May 27 2016 | K.C. Barner, Assistant Vice President, Benefits Compliance, Counsel
Employers historically had flexibility in determining whether they sponsored a group health plan and if so, to which employees they offered coverage. Those that offered a group plan commonly based eligibility on classifications such as job title or geographic location.
Everything has changed under PPACA, large employers (those with 50 or more full-time equivalent employees) are required to sponsor a group health plan or risk an employer-shared responsibility payment, more commonly known as the employer mandate penalty. Further, all employees working 30 hours or more per week (full time employees, or FTEs) must be eligible for coverage (regardless of the employer’s classification) or, again, the employer will be at risk for a penalty.
Seems simple enough, right? Well, as we all know, it is anything but simple. The primary confusion for employers is determining to whom they need to offer coverage. So, naturally they all want to know more about the measurement methods and periods. How do they function? How long can they be? How does a change in an employee’s status affect them?
One question that is starting to surface more involves leaves of absence. Specifically, how do measurement methods and periods affect the offer of coverage during leaves of absence?
As far as PPACA is concerned, the answer depends on whether the employer is using either the monthly measurement method or the look-back measurement method.

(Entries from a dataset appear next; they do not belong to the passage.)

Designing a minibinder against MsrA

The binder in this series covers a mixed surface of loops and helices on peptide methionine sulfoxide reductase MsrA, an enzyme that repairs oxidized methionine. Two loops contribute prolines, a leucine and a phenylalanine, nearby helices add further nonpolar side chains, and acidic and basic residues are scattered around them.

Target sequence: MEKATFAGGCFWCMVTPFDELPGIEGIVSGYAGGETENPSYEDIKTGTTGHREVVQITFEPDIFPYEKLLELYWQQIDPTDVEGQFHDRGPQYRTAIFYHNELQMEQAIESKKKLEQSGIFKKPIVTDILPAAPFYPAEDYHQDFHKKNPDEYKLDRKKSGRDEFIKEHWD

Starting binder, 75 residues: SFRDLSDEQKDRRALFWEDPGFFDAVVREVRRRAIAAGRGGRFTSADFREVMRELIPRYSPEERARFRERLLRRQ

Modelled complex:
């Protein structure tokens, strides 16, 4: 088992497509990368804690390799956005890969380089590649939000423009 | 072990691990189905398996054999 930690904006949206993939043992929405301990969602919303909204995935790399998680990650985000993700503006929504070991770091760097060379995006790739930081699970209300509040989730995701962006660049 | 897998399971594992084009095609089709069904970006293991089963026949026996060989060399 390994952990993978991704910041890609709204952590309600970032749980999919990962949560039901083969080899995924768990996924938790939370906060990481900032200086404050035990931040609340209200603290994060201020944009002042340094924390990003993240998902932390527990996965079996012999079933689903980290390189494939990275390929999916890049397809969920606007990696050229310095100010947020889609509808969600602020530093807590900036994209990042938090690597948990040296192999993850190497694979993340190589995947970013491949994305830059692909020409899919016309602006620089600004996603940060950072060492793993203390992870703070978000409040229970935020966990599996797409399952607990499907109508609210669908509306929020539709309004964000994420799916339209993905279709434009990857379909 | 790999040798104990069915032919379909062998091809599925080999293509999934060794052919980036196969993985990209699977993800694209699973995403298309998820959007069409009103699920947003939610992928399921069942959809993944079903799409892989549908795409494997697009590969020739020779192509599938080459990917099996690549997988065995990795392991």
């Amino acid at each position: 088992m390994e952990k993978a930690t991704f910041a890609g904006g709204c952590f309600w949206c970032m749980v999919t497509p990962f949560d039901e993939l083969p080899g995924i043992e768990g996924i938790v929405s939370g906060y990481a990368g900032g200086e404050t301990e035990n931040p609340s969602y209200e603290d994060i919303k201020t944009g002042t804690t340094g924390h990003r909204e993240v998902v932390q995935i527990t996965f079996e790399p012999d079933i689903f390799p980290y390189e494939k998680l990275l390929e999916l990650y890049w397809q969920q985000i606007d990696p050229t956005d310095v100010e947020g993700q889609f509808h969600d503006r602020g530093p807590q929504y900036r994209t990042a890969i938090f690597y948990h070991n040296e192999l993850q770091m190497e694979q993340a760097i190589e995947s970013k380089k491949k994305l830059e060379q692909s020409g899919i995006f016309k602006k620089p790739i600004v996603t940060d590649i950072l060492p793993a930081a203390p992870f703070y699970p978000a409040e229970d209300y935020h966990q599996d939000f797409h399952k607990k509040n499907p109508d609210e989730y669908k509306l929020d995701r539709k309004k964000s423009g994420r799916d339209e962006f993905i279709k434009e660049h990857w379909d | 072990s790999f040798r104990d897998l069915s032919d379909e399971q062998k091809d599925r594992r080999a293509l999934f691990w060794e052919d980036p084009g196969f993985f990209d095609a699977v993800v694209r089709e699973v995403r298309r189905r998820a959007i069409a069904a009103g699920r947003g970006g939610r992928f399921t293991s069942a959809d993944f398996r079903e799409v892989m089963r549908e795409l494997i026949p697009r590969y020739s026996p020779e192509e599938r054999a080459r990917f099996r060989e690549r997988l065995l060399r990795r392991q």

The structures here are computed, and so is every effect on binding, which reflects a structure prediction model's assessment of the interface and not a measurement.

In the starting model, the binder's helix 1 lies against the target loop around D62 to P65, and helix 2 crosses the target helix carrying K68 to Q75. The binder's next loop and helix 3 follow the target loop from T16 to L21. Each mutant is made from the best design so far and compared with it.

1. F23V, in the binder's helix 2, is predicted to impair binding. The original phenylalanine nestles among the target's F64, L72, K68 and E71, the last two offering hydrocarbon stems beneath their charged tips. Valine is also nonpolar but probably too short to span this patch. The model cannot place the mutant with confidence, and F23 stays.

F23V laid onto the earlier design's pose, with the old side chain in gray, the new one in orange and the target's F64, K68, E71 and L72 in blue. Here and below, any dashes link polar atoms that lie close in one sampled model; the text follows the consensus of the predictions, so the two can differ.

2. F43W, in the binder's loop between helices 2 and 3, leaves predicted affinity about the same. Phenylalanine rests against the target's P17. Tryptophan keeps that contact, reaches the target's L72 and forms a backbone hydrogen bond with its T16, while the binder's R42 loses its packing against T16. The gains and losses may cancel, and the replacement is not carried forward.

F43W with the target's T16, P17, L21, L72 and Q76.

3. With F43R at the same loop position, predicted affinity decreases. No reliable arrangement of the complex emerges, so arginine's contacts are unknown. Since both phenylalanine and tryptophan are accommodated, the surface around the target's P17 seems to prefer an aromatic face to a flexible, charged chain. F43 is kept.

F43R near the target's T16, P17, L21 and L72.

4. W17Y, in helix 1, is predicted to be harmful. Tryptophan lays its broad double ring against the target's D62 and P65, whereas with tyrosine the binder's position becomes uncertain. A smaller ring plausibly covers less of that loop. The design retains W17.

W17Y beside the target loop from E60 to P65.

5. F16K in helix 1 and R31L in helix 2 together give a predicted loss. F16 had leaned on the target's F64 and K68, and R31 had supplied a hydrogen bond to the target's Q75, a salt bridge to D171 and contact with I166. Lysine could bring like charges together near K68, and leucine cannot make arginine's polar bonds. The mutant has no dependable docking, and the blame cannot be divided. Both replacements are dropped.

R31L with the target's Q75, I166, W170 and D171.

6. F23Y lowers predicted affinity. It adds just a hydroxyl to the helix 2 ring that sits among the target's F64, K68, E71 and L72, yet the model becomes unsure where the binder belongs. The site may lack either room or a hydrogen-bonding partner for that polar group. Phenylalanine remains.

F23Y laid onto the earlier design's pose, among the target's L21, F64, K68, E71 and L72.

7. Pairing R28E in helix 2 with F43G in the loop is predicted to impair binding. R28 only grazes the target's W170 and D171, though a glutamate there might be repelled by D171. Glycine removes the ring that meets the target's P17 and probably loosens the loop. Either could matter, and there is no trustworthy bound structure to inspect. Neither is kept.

Under the monthly method, an employer looks at hours in a month and determines whether the employee is an FTE for that month. If so, then they must offer coverage; and if not, then they do not have to offer coverage. The monthly method is fairly straightforward and easy to apply to most permanent employees, since the employer knows well ahead of time whether the employee will be working full-time hours.

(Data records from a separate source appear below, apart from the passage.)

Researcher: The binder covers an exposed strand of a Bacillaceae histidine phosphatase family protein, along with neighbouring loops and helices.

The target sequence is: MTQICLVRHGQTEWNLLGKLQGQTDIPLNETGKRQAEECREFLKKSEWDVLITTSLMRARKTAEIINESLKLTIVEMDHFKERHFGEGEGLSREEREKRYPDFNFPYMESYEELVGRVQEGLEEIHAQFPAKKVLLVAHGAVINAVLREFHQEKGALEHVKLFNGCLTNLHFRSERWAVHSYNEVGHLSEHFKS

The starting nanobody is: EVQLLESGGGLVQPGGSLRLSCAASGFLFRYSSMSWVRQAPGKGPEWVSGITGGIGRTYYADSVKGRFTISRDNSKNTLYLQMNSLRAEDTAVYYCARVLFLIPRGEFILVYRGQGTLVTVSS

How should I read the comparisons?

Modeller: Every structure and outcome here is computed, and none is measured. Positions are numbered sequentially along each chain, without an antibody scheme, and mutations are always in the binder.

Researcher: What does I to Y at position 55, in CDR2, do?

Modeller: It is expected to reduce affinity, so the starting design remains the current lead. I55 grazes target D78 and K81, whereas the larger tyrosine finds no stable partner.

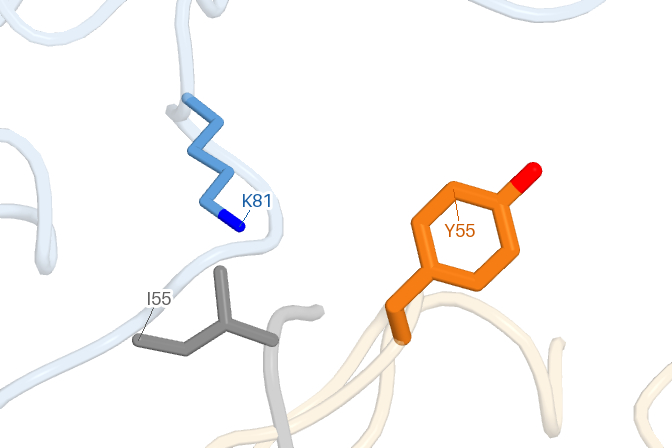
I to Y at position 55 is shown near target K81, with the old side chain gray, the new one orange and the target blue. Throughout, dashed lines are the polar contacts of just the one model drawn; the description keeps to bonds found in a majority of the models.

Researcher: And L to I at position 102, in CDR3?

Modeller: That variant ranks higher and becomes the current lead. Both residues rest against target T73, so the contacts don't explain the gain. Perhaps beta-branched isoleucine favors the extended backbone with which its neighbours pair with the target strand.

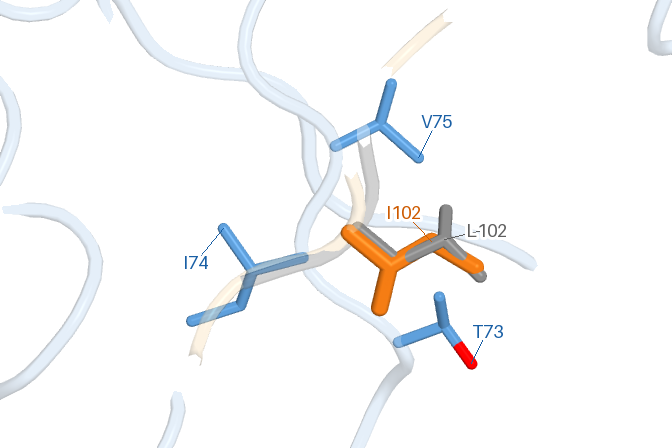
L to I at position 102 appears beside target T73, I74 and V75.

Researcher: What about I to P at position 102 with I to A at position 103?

To answer the question, if the employer is using the monthly measurement method, then the employer does not need to continue coverage for any month beyond the month in which the leave of absence begins. The reason is because the employer is looking at the employee’s hours for each month. In that situation, the change in status results in the employee not being a full-time employee for the month. So, since he/she is not full-time, there is no obligation to offer coverage (of course FMLA and other federally mandated laws are still potentially applicable to an employer and should be considered).
The look-back measurement method, however, may make more sense for employers with many seasonal or variable hour employees, since the employer doesn’t always know ahead of time whether the employees will be working full-time hours or for how long the employee will actually remain employed. For seasonal and variable hour employees, the employer can implement look-back measurement periods: A time period over which an employee’s hours are averaged to determine if they are actually full-time. The easiest example is a 12-month measurement period (they can be anywhere from 3-12 months) where an employer uses a calendar year (let’s say 2016) as the measurement period. If the employee averages 30 hours or more per week during 2016, then the employee is treated as an FTE for the subsequent period (known as a ‘stability period.’ which must be the same length as the measurement period), or all of 2017.

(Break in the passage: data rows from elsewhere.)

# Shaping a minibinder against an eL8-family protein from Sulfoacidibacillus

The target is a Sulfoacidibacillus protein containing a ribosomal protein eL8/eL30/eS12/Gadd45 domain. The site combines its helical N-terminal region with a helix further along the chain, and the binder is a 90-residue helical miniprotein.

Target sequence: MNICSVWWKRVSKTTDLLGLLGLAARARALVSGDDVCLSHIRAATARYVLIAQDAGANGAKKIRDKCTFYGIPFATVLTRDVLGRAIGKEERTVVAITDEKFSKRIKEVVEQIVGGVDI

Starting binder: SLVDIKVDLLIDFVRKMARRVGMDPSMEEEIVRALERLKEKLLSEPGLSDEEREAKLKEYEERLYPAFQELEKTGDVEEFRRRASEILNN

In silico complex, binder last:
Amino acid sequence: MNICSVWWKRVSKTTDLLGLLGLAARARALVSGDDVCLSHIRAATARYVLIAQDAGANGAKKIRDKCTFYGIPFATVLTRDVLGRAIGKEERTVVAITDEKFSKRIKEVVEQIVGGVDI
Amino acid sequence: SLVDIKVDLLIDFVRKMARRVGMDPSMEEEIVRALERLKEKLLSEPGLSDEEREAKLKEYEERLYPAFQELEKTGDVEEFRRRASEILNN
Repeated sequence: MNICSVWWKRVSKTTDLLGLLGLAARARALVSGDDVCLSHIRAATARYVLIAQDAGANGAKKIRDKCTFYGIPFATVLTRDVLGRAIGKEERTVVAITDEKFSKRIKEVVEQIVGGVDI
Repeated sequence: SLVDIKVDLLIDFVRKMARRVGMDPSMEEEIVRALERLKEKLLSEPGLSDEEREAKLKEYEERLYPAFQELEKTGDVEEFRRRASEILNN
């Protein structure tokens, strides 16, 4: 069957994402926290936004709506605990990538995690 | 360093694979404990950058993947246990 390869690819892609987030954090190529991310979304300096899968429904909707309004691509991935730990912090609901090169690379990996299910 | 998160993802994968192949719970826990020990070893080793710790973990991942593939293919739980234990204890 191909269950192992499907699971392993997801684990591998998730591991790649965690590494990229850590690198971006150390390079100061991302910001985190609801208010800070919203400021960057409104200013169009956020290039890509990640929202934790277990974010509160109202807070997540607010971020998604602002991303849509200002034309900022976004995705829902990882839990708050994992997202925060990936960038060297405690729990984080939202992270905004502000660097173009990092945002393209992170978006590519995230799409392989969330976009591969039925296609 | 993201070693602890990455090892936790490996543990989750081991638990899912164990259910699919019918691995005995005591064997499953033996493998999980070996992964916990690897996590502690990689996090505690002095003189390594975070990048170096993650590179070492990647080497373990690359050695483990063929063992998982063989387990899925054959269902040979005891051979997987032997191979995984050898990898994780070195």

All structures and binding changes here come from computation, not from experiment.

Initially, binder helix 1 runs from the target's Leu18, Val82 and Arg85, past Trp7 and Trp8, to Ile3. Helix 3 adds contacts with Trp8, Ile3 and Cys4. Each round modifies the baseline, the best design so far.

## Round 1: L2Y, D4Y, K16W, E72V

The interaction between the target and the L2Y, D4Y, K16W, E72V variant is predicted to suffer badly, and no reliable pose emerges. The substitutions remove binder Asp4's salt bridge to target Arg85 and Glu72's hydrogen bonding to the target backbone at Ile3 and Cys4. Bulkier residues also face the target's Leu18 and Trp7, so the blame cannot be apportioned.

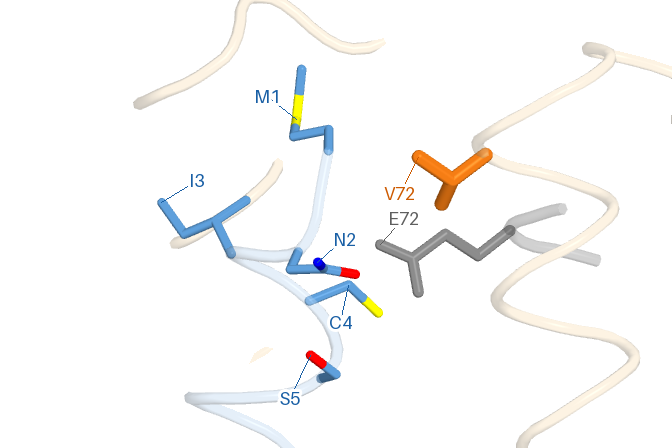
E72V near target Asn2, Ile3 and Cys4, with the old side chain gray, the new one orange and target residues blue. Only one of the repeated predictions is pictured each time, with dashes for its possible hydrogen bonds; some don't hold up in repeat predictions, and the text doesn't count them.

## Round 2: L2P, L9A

Note that if the employees do not fall into the seasonal or variable hour definitions, and they are working full-time hours during the period of employment, the employer will have to offer coverage by that first day of the fourth month following date of hire. If they do not, the employees—considered as FTEs under the mandate—may potentially trigger an employer mandate penalty for the employer.
As for the answer, if the employer is using the look-back measurement method, and the employee is in his/her stability period when the leave of absence begins, then the employer must continue offering coverage through the end of the stability period regardless of how many hours are worked. The reason being that the employee’s status as ‘full-time’ has been locked in for that entire stability period. The exception would be if the employee were actually terminated from employment. In that case, there is no PPACA obligation to continue to offer coverage to a terminated employee (although the employer would need to offer them COBRA according to those rules, as the employer would usually do for a terminated employee that was covered under the plan prior to termination).
Thus, it comes back to whether the employer is using the monthly versus look-back method. If it’s monthly, there’s no need under the PPACA to continue to offer coverage to employees for anytime beyond the leave date. If it’s look-back, then the employee’s status is locked in for the remainder of the stability period, which means the employer may have to continue to offer coverage during the leave (for up to 12 months, depending on the length of the measurement/stability periods and at what point during the stability period the leave occurs).